**WHAT NEEDS TO BE DONE:**
Below this line are records; transcribe exactly the lines between the one holding "G60T is shown with target G81 and A82." and the one holding "R43Q is shown", inclusive, and omit the pictures.

**** EXERCISE DATA ****

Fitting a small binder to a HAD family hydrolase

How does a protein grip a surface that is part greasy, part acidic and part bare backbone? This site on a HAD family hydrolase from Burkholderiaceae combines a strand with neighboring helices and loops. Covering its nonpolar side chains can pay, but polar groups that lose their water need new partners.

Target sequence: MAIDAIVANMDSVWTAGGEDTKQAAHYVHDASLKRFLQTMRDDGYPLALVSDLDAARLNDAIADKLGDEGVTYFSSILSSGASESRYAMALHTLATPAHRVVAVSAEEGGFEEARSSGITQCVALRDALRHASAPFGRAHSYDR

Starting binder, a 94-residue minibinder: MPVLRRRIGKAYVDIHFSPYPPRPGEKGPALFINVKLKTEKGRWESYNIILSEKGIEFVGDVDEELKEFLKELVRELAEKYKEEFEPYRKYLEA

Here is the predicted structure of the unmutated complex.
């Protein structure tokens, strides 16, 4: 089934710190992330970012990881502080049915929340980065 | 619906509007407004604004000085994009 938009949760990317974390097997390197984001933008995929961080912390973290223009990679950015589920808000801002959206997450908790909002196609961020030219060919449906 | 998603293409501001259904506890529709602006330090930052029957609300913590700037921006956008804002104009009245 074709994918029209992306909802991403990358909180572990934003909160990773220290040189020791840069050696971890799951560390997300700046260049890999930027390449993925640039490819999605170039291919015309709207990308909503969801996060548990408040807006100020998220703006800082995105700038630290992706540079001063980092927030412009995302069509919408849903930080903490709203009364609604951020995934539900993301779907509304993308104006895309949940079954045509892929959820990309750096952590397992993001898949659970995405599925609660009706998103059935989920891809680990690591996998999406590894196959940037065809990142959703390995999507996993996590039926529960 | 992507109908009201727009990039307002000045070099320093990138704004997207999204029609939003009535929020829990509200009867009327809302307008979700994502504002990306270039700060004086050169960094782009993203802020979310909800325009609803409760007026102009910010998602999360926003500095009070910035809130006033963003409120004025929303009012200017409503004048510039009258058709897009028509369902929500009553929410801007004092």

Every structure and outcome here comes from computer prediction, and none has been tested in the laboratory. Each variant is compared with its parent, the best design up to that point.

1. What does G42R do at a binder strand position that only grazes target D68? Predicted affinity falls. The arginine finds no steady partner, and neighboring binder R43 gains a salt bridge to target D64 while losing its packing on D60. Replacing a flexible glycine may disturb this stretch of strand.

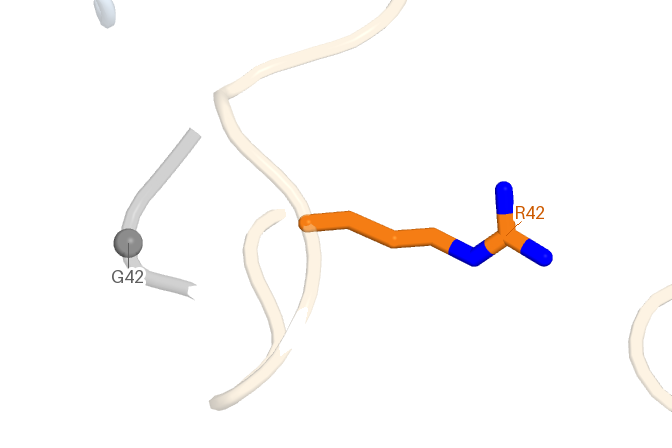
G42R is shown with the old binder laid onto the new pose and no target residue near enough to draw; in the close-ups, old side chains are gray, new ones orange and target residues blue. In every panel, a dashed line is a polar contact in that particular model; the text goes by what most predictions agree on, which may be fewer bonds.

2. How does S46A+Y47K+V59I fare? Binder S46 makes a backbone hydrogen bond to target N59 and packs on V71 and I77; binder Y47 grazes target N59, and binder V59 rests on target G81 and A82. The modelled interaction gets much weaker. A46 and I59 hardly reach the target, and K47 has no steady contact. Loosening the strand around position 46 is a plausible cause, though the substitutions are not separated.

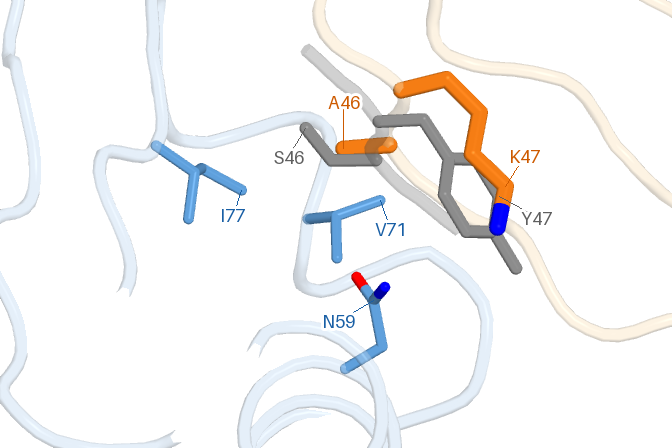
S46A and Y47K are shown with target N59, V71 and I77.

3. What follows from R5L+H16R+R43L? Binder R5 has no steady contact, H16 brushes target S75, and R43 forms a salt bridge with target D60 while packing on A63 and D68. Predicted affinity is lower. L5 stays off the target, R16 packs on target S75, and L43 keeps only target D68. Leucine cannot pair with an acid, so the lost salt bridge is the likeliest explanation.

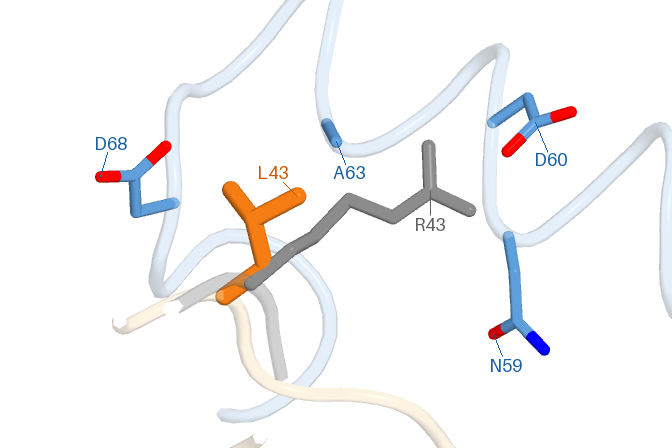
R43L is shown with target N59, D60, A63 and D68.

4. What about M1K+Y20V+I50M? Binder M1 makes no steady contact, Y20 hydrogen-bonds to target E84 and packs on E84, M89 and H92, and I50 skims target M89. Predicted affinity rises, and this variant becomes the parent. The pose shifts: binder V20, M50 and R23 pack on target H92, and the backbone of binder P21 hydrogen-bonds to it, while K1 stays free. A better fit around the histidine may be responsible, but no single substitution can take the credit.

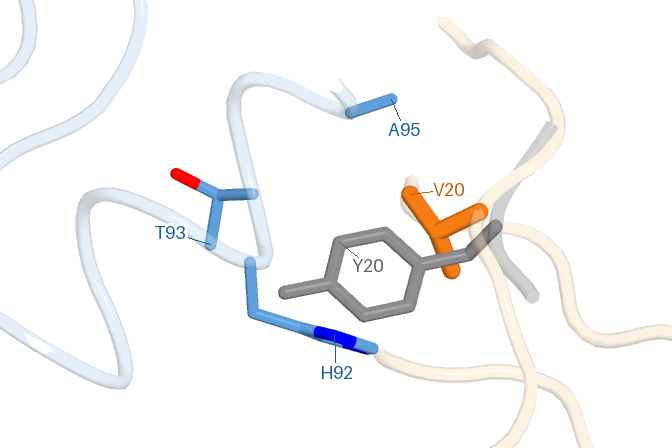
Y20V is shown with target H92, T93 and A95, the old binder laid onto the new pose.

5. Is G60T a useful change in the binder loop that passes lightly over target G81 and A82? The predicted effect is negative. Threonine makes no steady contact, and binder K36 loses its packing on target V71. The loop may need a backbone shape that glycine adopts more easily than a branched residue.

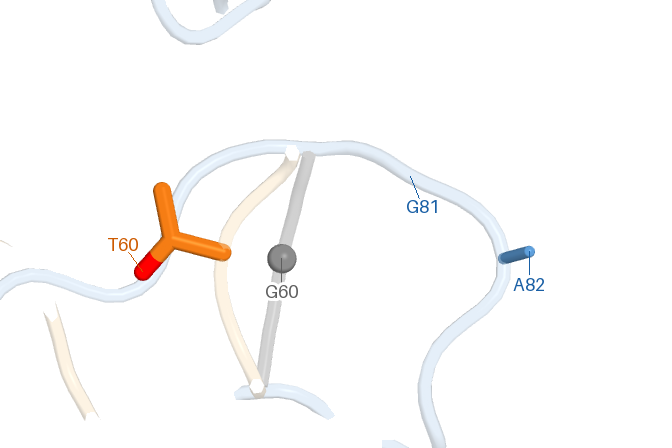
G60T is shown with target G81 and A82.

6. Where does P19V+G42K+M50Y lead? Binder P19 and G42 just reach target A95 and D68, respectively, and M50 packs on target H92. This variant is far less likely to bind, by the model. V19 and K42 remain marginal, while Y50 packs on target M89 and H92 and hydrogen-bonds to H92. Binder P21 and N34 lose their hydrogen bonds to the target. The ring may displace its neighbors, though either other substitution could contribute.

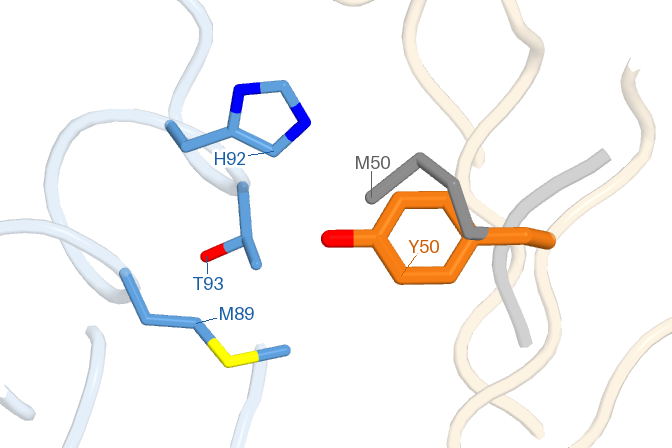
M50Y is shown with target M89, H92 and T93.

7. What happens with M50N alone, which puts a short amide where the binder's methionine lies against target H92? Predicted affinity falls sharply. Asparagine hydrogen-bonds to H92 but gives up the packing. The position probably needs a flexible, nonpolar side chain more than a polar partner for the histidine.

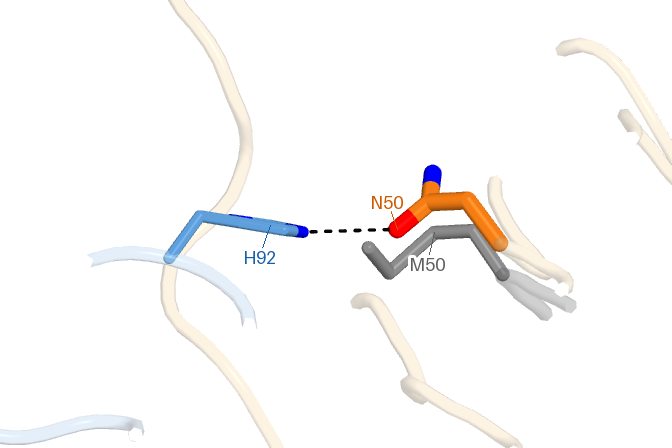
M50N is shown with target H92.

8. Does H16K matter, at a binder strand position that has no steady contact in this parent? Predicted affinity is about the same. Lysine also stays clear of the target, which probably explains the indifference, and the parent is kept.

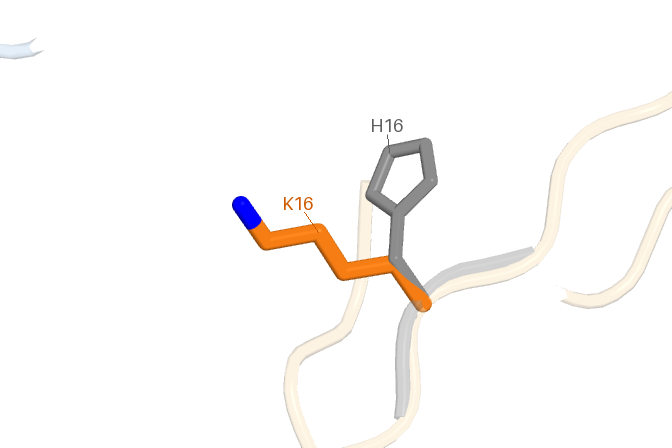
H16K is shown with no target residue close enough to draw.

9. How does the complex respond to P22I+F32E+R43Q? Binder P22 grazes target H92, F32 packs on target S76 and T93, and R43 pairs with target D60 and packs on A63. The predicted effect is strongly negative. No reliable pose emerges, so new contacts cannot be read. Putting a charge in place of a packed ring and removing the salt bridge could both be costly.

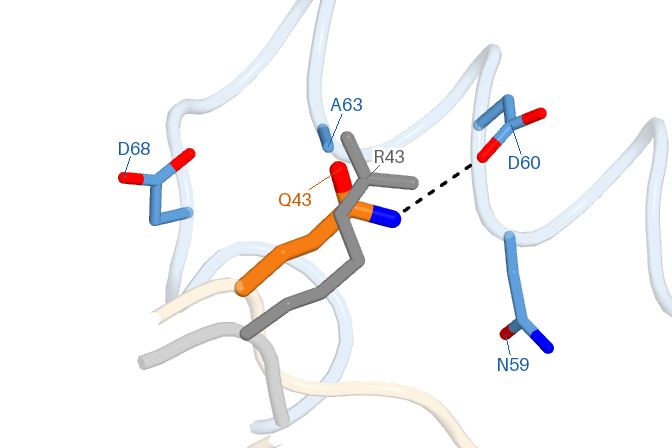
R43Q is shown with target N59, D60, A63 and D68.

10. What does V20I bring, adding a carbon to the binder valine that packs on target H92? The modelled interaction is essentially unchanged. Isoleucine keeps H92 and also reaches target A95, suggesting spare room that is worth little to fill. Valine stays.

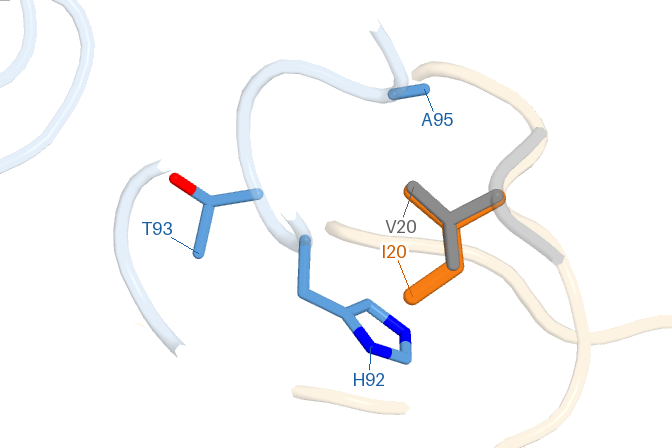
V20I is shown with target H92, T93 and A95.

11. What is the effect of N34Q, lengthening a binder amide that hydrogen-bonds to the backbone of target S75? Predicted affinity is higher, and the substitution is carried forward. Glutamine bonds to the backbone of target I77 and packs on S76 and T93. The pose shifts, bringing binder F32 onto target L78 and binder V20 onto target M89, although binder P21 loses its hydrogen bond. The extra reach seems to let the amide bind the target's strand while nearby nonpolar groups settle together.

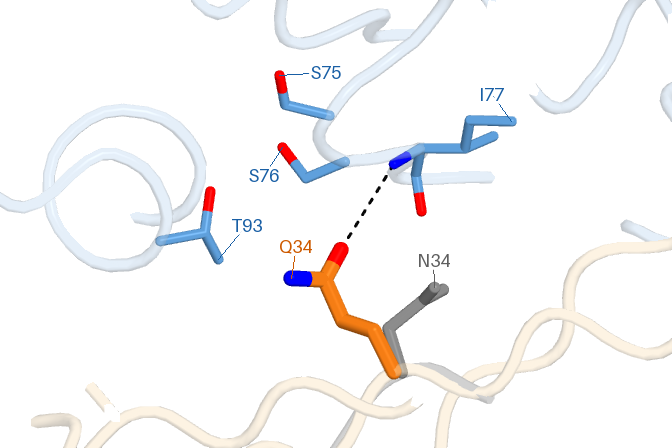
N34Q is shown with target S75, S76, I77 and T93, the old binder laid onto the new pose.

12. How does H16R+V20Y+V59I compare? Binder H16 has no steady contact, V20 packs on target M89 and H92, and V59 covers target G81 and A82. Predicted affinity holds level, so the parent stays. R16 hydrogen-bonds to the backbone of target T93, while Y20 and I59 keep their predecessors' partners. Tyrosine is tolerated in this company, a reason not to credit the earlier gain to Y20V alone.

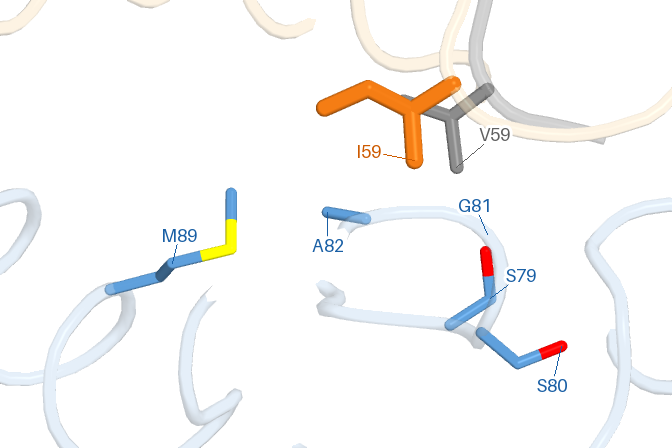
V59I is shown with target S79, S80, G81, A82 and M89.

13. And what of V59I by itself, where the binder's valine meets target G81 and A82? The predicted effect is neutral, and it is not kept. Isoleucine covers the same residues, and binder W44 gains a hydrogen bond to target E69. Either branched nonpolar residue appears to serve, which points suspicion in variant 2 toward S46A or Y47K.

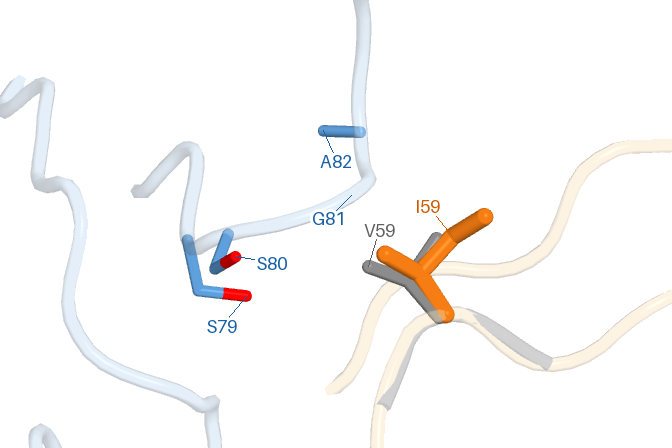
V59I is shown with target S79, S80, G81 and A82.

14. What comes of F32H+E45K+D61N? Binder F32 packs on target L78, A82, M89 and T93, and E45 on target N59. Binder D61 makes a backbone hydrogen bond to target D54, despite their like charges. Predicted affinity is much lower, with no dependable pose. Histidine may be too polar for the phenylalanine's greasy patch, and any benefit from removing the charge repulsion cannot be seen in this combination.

****

**FINAL ANSWER:**
G60T is shown with target G81 and A82.

6. Where does P19V+G42K+M50Y lead? Binder P19 and G42 just reach target A95 and D68, respectively, and M50 packs on target H92. This variant is far less likely to bind, by the model. V19 and K42 remain marginal, while Y50 packs on target M89 and H92 and hydrogen-bonds to H92. Binder P21 and N34 lose their hydrogen bonds to the target. The ring may displace its neighbors, though either other substitution could contribute.

M50Y is shown with target M89, H92 and T93.

7. What happens with M50N alone, which puts a short amide where the binder's methionine lies against target H92? Predicted affinity falls sharply. Asparagine hydrogen-bonds to H92 but gives up the packing. The position probably needs a flexible, nonpolar side chain more than a polar partner for the histidine.

M50N is shown with target H92.

8. Does H16K matter, at a binder strand position that has no steady contact in this parent? Predicted affinity is about the same. Lysine also stays clear of the target, which probably explains the indifference, and the parent is kept.

H16K is shown with no target residue close enough to draw.

9. How does the complex respond to P22I+F32E+R43Q? Binder P22 grazes target H92, F32 packs on target S76 and T93, and R43 pairs with target D60 and packs on A63. The predicted effect is strongly negative. No reliable pose emerges, so new contacts cannot be read. Putting a charge in place of a packed ring and removing the salt bridge could both be costly.

R43Q is shown with target N59, D60, A63 and D68.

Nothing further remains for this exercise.